Sometime after one o’clock a hum of activity began. Still it wasn’t the roar that I expected but the anticipation was growing. As 2:00 pm drew near the crowd started to grow. There is a fore court kind of area and the children buzzed about knowing that the food was being prepared and soon they would eat. At 2:00 o’clock the smallest children lined up outside the gate as plates of steaming hot food were piled up for distribution. Our group would help hand out the plates, sometimes really hot plates. The kids streamed into the entry way and into a large area with tables. We watched with concern as little children led even smaller children by the hand and the crowded line threatened to put them under the feet of the children in line. My 16-year-old daughter, Natalie, was completely in her element. Big smiles were shared as we moved the children into their spots to receive their lone meal of the day. The tables were crowded with kids, mostly no older than kindergarten age. It seemed like some would get lost at the crowded tables. Then plates of food were rapidly passed out to the children in a bucket brigade of heaping rice, vegetables, and meat sauce. Having no idea how much food had been cooked or just how many people would be served I am sure all of us were struck by the healthy portion of food.
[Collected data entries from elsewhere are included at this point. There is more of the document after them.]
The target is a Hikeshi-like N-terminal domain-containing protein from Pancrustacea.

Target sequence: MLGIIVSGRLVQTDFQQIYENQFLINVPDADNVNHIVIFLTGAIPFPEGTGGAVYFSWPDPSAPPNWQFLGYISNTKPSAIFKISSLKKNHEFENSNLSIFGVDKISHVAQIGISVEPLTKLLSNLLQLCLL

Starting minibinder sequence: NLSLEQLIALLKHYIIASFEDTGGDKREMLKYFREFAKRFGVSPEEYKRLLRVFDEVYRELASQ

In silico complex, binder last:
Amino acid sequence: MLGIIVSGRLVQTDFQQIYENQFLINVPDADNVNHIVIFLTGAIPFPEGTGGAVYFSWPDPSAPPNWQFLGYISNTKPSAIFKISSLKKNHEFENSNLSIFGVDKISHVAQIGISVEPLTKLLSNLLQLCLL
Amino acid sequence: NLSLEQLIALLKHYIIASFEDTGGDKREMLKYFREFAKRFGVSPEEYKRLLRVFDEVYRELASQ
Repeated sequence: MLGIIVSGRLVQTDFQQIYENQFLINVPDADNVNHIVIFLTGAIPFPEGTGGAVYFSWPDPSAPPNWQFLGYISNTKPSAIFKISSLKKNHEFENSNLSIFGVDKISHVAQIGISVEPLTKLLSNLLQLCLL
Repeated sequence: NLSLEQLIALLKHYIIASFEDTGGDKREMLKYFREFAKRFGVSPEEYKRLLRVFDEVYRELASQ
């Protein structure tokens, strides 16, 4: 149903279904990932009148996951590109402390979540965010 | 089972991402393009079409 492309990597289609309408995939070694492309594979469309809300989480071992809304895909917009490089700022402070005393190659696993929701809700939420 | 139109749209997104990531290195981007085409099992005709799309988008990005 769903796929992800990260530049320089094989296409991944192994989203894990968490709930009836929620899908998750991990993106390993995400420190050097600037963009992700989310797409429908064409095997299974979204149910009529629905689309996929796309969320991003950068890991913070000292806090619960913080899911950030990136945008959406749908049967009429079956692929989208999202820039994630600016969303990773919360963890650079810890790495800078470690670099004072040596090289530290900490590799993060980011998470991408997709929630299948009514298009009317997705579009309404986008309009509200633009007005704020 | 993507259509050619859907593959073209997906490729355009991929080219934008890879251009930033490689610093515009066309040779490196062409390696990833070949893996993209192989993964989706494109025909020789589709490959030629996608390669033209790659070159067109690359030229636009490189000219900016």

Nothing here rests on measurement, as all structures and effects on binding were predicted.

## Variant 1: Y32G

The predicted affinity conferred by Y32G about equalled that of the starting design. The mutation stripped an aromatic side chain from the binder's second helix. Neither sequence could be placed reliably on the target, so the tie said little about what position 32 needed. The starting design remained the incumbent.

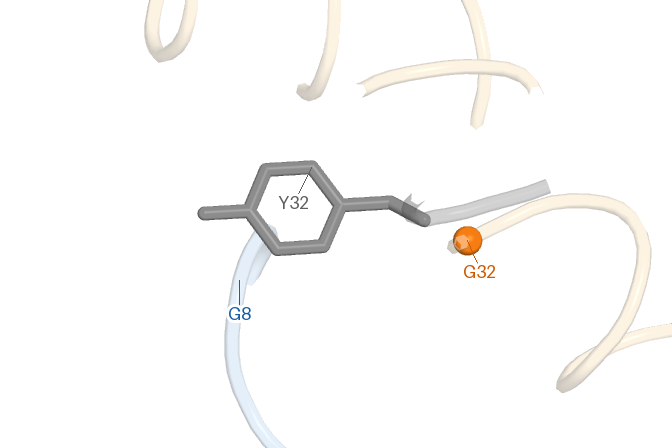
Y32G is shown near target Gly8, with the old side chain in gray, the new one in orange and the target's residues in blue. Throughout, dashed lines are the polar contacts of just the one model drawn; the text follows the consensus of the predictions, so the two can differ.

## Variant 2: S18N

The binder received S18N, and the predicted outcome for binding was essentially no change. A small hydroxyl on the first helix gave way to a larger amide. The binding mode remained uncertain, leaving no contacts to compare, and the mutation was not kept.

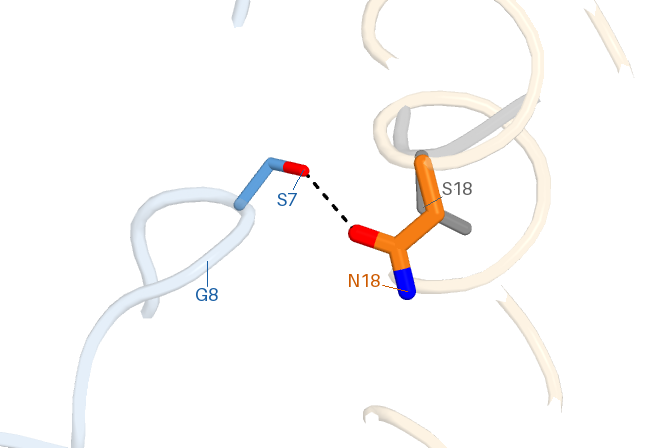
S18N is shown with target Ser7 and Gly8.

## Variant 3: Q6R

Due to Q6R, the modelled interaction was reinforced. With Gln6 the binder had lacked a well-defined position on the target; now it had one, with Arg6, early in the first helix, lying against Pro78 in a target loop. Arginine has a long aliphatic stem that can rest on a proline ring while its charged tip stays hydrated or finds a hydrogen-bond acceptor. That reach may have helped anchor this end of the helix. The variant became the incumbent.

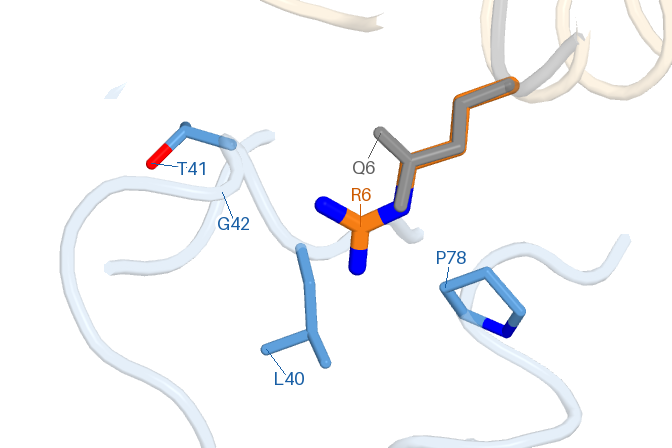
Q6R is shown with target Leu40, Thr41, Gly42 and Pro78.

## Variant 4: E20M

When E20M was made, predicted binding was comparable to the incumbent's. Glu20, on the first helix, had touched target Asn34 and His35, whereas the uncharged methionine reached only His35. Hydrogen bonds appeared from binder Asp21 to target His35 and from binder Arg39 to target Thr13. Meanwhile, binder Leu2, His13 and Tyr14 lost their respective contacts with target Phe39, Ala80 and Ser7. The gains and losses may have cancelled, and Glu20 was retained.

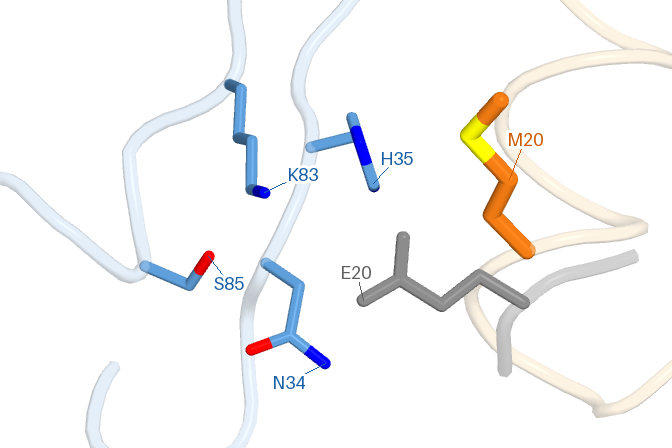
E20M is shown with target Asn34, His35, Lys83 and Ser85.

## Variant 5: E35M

The people that run the program are tasked with keeping control of hundreds of hungry children and then as the feeding progresses, people of all ages. There is a system to the whole day’s program. It unfolds before our eyes as we move from room to room as different groups are seated in a repeat of the first process and then a welcoming, prayer and “Bon Appetit” for the newest group. The miracle continues and heaping plate of food upon heaping plate of food is dispensed in our bucket brigade. Side struggles occur and the leaders must take a stand to keep the process as smooth as humanly possible when you have people starving getting their only meal of the day.
It is hot is the kitchen with boiling water and large pots of food being cooked. The dishes that come back from the first feedings are washed and recycled to be used again as second and third groups of people are served. Some people take food home to be dispensed to their families; some groups share their food for later consumption. We have but a small window into what their lives are like. How many people depend on just one of these adults for their daily food and well being?
There are still groups remaining to be fed. It is past 4 o’clock. The effort to feed 1,500 people for just this one day is unbelievable. It is like running a marathon. It is like the annual Booya Festival in South St. Paul, MN. I would be truly impressed if this feeding program were even an annual event. But the miracle of the feeding program is that what we saw on this glorious day takes place nearly every day of the week.